In the case of small cumulus clouds, a precise geolocalization is important for image-to-image tracking. This geolocalization depends on three factors: the internal calibration of the camera, the (mainly horizontal) wind at the cloud top, and the retrieved cloud top height. In the following, we argue that, while these points certainly cause uncertainty in the geolocalization, they affect the cloudbow retrieval to a lesser degree.
The internal calibration was verified using known targets at the ground. A slight deviation from the actual target of less than 100 m was observed, which also varied during the overflight. A possible reason for a slightly varying offset could be a degrading heading accuracy of the inertial reference system on long, straight flight legs with no heading variation (Giez et al., 2021). As most of the EUREC4A flights were conducted using a circular flight pattern, the heading of the aircraft continuously changed, and the accuracy of the position and attitude data is very high. As the inertial reference system is located in the nose of the aircraft and the specMACS system in the tail, deformation of the fuselage caused by air turbulence or outside pressure change could also induce a varying offset in the pointing accuracy. Other inaccuracies result from the geometric chessboard calibration of the cameras and from the determination of the correct position of the specMACS instrument relative to the airframe by aligning specMACS measurements with satellite imagery. Based on this analysis of known ground targets, we used cloud targets of approximately 100 m × 100 m in size in the current study. In the following, we will refer to this size of 100 m as “target unit”. Future work will address improving the geometric calibration of the cameras to allow the study of even smaller targets.
The second factor that affects the geolocalization is the ambient horizontal wind. We apply a wind correction to the initial location of the cloud target to account for any drift due to the wind; we explain why this is necessary in the following. According to the ERA5 data, the ambient horizontal wind of the case study at the cloud height (about 1 km) was an east-southeast wind (direction 103∘) with a wind speed of about 6 m s−1. This was also confirmed by dropsonde measurements. During the flight, it took about 35 s to sample the targets from the angular range of 135 to 165∘. During this aggregation process, a target cloud shifts by 210 m due to the wind. For a cloud target with a size of about 100 m × 100 m, this means that it moves further by more than two target units; therefore, a wind correction is required. In addition, a cloud can evolve significantly within 35 s, especially in the very active region at the cloud boundary, where the cloud grows or shrinks depending on cloud dynamics and the interaction with the environment.

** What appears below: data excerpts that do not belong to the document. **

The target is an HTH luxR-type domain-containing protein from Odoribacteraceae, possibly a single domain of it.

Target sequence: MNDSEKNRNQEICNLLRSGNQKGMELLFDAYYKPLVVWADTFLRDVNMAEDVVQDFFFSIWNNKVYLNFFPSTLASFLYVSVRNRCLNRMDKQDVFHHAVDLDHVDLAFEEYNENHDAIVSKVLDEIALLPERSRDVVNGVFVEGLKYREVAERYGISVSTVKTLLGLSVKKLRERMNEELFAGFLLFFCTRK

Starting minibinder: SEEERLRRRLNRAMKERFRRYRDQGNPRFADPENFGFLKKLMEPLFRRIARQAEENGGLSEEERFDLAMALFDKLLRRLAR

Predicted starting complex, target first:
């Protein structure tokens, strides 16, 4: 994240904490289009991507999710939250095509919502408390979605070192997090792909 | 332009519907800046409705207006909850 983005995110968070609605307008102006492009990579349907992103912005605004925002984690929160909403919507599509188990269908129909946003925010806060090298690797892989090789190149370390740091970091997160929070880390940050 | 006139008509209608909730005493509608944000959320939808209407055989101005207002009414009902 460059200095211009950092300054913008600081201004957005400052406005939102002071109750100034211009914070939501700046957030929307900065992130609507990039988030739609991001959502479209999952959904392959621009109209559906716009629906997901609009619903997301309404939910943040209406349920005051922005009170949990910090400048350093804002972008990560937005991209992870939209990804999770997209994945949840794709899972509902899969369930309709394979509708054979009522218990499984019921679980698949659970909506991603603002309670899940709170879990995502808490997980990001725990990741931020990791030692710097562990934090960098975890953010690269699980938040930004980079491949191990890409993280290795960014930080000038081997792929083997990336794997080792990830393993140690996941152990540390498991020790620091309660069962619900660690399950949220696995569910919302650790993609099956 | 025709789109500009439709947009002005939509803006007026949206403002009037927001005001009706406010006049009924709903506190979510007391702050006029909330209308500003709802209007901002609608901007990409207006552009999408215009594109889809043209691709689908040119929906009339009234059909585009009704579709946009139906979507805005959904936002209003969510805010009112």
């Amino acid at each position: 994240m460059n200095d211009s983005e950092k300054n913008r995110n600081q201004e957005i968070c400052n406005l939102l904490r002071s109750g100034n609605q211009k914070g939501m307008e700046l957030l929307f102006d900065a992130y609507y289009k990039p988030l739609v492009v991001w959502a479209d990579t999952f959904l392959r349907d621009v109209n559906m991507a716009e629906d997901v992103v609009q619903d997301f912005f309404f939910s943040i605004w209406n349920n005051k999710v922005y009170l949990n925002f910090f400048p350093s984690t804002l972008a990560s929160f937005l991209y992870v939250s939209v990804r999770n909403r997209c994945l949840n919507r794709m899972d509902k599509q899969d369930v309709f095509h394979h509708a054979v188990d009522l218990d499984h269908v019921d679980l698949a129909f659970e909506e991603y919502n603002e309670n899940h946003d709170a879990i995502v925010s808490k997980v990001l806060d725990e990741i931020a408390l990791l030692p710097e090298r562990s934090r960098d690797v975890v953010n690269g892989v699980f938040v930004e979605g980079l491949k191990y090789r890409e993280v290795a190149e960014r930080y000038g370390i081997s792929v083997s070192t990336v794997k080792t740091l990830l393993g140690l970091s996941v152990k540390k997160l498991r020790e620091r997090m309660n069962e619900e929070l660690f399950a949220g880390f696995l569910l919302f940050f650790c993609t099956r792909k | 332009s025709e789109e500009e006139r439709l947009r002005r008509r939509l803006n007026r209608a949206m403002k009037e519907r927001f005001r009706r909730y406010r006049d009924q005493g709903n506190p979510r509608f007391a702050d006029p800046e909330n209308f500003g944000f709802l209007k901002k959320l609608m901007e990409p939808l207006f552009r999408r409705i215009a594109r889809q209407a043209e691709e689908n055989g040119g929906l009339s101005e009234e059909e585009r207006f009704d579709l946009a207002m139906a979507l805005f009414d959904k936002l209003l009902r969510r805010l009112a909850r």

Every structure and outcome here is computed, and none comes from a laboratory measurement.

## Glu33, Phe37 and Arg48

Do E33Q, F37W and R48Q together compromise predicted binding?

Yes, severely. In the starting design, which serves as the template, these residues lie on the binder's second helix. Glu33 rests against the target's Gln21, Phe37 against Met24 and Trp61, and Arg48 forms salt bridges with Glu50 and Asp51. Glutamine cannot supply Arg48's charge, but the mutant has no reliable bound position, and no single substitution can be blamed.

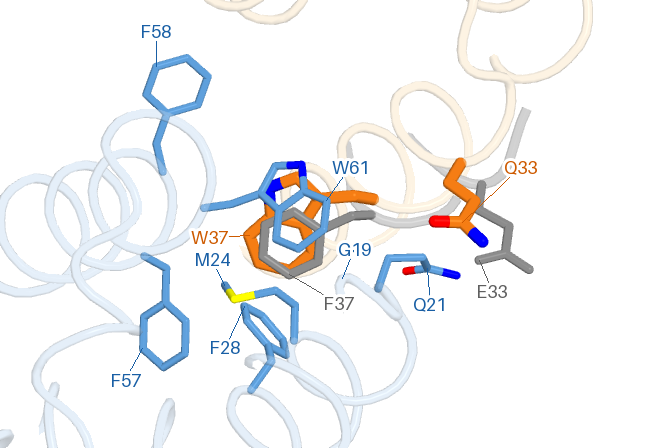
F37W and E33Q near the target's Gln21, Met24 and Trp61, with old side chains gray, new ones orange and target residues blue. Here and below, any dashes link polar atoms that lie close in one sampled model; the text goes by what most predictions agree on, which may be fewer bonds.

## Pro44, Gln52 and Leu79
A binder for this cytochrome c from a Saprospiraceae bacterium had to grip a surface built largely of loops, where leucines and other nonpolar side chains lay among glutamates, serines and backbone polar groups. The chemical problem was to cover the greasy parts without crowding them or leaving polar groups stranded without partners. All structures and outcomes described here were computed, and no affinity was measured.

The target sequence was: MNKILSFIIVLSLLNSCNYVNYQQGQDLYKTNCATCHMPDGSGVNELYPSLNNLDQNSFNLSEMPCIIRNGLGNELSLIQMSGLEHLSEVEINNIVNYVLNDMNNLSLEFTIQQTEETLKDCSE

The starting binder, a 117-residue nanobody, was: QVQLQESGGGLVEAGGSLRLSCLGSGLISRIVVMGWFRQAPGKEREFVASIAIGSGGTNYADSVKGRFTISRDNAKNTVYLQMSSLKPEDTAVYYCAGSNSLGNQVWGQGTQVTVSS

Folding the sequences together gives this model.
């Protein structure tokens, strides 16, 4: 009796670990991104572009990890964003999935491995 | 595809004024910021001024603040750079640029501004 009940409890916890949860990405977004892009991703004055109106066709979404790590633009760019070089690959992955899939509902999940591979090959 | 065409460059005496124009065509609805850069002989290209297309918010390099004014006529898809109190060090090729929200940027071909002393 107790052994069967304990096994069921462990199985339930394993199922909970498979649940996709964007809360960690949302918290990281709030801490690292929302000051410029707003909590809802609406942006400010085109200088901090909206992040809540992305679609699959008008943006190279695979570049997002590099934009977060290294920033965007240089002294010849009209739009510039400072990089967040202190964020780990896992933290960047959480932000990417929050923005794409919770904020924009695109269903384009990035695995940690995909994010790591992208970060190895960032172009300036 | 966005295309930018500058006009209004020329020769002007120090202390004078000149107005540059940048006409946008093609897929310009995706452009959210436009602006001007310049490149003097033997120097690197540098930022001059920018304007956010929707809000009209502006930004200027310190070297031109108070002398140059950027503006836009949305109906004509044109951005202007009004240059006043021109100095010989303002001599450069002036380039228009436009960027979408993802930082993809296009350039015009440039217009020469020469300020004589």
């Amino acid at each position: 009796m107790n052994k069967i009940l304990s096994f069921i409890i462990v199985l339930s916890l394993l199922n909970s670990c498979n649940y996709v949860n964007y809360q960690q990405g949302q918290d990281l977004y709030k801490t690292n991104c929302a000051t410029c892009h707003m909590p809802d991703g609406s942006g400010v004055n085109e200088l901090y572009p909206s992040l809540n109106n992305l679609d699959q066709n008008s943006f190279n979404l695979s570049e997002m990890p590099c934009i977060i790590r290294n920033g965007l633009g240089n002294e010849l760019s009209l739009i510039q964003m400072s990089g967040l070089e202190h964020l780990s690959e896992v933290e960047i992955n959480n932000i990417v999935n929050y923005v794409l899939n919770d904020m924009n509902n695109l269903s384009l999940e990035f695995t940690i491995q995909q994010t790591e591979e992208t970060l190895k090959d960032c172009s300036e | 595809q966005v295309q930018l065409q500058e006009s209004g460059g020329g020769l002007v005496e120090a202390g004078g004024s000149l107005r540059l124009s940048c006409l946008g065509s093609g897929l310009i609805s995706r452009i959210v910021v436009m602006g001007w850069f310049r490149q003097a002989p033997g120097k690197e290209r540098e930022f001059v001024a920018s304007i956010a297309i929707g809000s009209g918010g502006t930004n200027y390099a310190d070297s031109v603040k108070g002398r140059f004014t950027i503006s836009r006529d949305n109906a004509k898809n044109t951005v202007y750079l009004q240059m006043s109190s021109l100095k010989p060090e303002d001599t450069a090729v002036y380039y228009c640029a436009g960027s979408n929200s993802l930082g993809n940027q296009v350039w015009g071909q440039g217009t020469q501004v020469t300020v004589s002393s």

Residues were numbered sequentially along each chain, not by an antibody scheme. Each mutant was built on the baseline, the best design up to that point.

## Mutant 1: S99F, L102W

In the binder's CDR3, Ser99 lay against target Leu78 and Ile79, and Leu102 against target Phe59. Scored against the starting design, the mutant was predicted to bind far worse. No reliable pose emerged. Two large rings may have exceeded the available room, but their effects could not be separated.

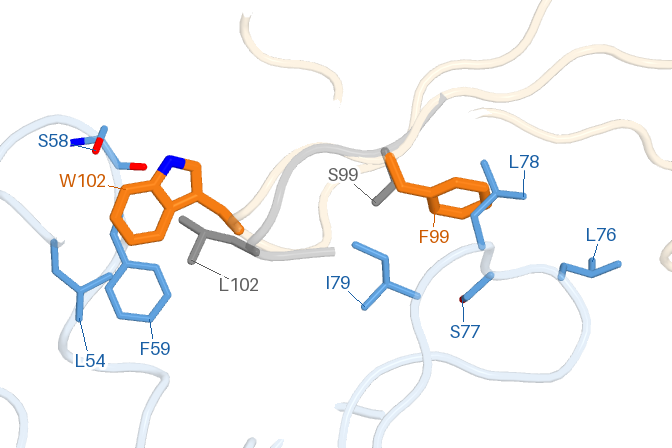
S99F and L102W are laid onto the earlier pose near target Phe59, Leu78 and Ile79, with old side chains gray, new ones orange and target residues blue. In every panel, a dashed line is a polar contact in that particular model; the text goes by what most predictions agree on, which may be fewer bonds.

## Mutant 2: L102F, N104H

The stereographic cloud geometry retrieval is very applicable to this cloud field because of the strong contrasts between the clouds and the ocean. The resulting cloud top height (shown in Fig. 10a) is relatively constant across the whole cloud field with a median value of about 1200 m. Some (diameter-wise) larger and more developed clouds also have higher cloud tops up to 2200 m. Cloud top height data derived from WALES lidar measurements are projected onto the specMACS RGB image and are shown in Fig. 10b. The lidar measurements are also plotted on top of the stereo points, which were interpolated onto the whole image (Fig. 10c). The stereographic result is again similar to the WALES measurements. This is also evident in Fig. 10d, where the probability density of the stereo data in the surroundings of the WALES track (yellow rectangle in Fig. 10c) is plotted along with the WALES cloud top height data (blue).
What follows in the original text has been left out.